# About this exercise:
From the entries below, extract every line that includes the word "phosphatase".

# Entries supplied:

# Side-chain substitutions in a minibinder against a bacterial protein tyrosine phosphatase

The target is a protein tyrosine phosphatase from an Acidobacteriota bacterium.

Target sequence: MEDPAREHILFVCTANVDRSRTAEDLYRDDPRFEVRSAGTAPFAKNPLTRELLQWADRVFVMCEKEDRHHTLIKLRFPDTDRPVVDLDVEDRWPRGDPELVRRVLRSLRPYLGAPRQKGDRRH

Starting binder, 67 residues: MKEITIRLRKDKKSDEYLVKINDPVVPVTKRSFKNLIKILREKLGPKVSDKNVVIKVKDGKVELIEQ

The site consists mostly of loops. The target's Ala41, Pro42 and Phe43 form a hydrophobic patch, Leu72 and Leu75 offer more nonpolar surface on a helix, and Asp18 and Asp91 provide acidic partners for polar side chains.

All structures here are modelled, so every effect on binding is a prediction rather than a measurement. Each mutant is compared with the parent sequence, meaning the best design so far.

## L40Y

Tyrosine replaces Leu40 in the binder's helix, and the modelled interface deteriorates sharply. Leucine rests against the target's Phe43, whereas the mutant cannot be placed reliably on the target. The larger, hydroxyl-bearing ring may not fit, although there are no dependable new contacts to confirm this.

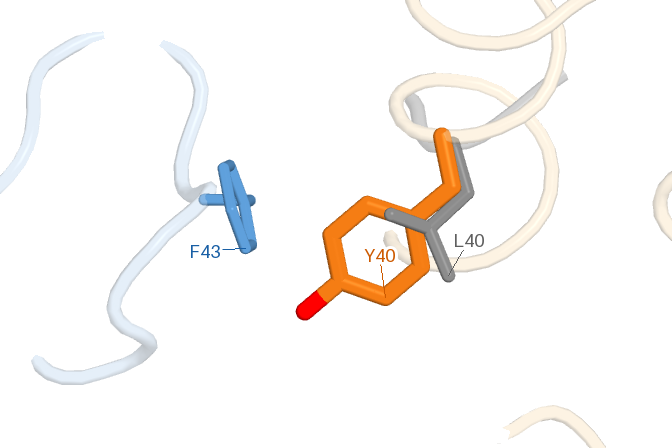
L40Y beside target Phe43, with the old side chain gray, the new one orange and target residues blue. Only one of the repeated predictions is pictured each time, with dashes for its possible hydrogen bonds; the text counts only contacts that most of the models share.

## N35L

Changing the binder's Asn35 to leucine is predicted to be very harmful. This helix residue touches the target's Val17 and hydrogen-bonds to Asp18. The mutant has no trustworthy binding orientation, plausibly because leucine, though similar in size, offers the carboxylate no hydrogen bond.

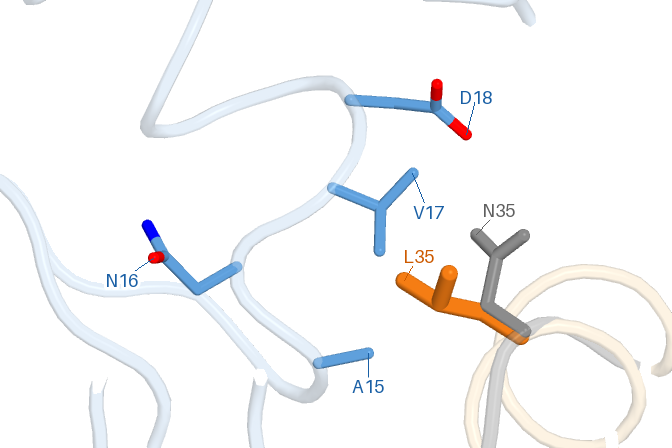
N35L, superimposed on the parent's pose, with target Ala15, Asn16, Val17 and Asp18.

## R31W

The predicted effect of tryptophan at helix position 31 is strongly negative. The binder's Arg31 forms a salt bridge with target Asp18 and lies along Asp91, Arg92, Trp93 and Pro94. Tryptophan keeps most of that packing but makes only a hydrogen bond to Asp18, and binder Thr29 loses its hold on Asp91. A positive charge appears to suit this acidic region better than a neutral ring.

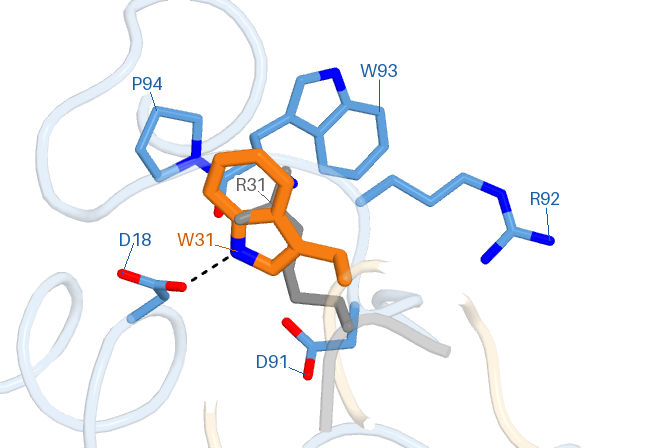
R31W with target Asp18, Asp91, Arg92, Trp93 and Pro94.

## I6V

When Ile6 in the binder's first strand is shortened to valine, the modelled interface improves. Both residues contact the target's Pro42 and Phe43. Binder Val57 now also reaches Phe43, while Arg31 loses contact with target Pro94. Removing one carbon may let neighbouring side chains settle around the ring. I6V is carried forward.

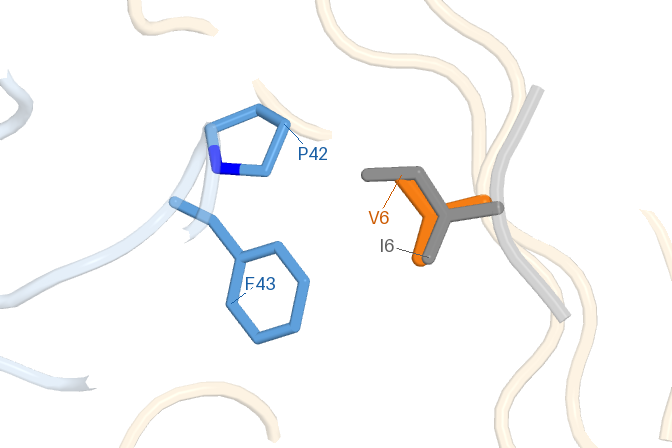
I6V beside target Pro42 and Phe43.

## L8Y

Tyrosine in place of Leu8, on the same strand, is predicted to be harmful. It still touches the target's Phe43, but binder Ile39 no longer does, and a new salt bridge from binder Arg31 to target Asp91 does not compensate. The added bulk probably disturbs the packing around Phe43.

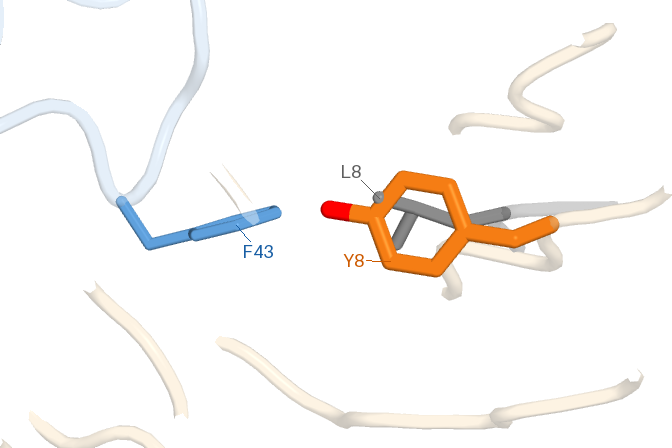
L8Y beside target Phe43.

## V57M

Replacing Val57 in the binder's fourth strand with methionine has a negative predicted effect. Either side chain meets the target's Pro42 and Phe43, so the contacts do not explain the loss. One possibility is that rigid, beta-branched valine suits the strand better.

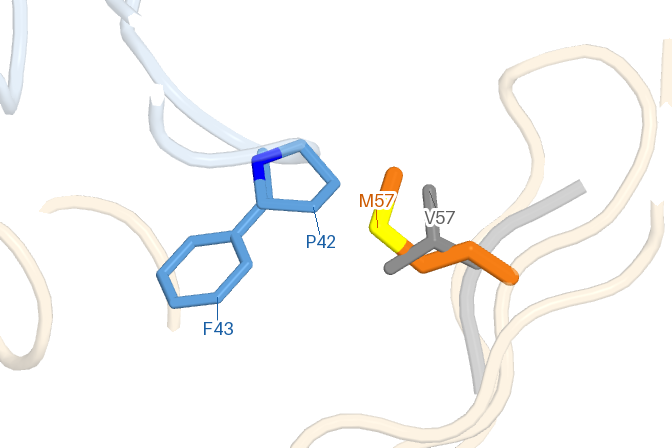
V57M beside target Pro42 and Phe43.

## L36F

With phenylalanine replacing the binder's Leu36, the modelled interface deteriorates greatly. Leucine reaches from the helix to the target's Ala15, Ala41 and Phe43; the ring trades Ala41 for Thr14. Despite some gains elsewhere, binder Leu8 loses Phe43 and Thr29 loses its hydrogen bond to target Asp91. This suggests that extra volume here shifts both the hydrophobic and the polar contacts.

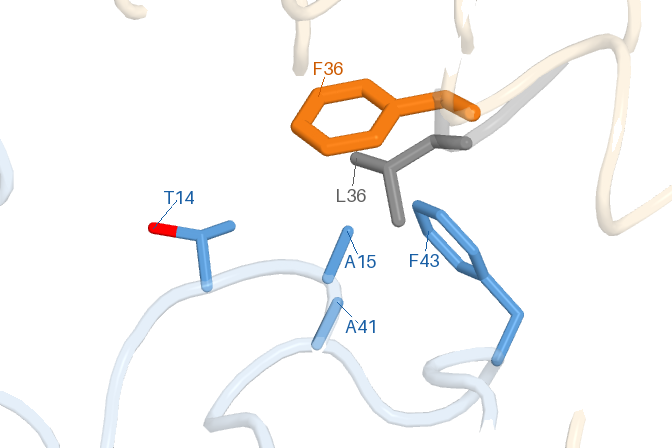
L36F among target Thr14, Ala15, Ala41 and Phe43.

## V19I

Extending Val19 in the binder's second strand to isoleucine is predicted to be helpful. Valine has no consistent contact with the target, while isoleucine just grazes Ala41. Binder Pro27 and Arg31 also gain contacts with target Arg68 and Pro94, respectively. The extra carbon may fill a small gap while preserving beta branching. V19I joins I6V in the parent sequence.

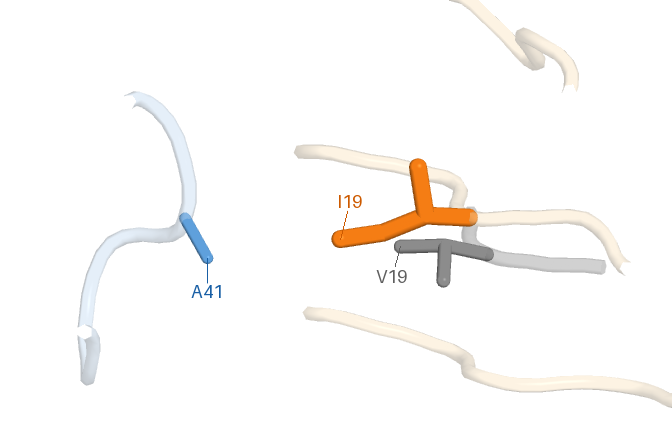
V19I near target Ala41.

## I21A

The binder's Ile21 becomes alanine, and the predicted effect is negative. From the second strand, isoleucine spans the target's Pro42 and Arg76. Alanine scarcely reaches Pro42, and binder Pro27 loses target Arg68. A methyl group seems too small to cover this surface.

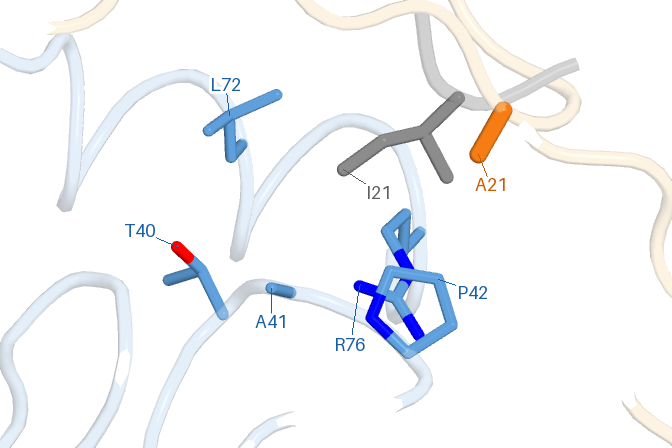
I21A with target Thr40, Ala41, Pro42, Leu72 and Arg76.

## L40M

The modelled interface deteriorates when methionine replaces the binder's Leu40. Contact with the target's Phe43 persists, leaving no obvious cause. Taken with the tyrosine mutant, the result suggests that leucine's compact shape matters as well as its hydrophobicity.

# Written answer:
# Side-chain substitutions in a minibinder against a bacterial protein tyrosine phosphatase
The target is a protein tyrosine phosphatase from an Acidobacteriota bacterium.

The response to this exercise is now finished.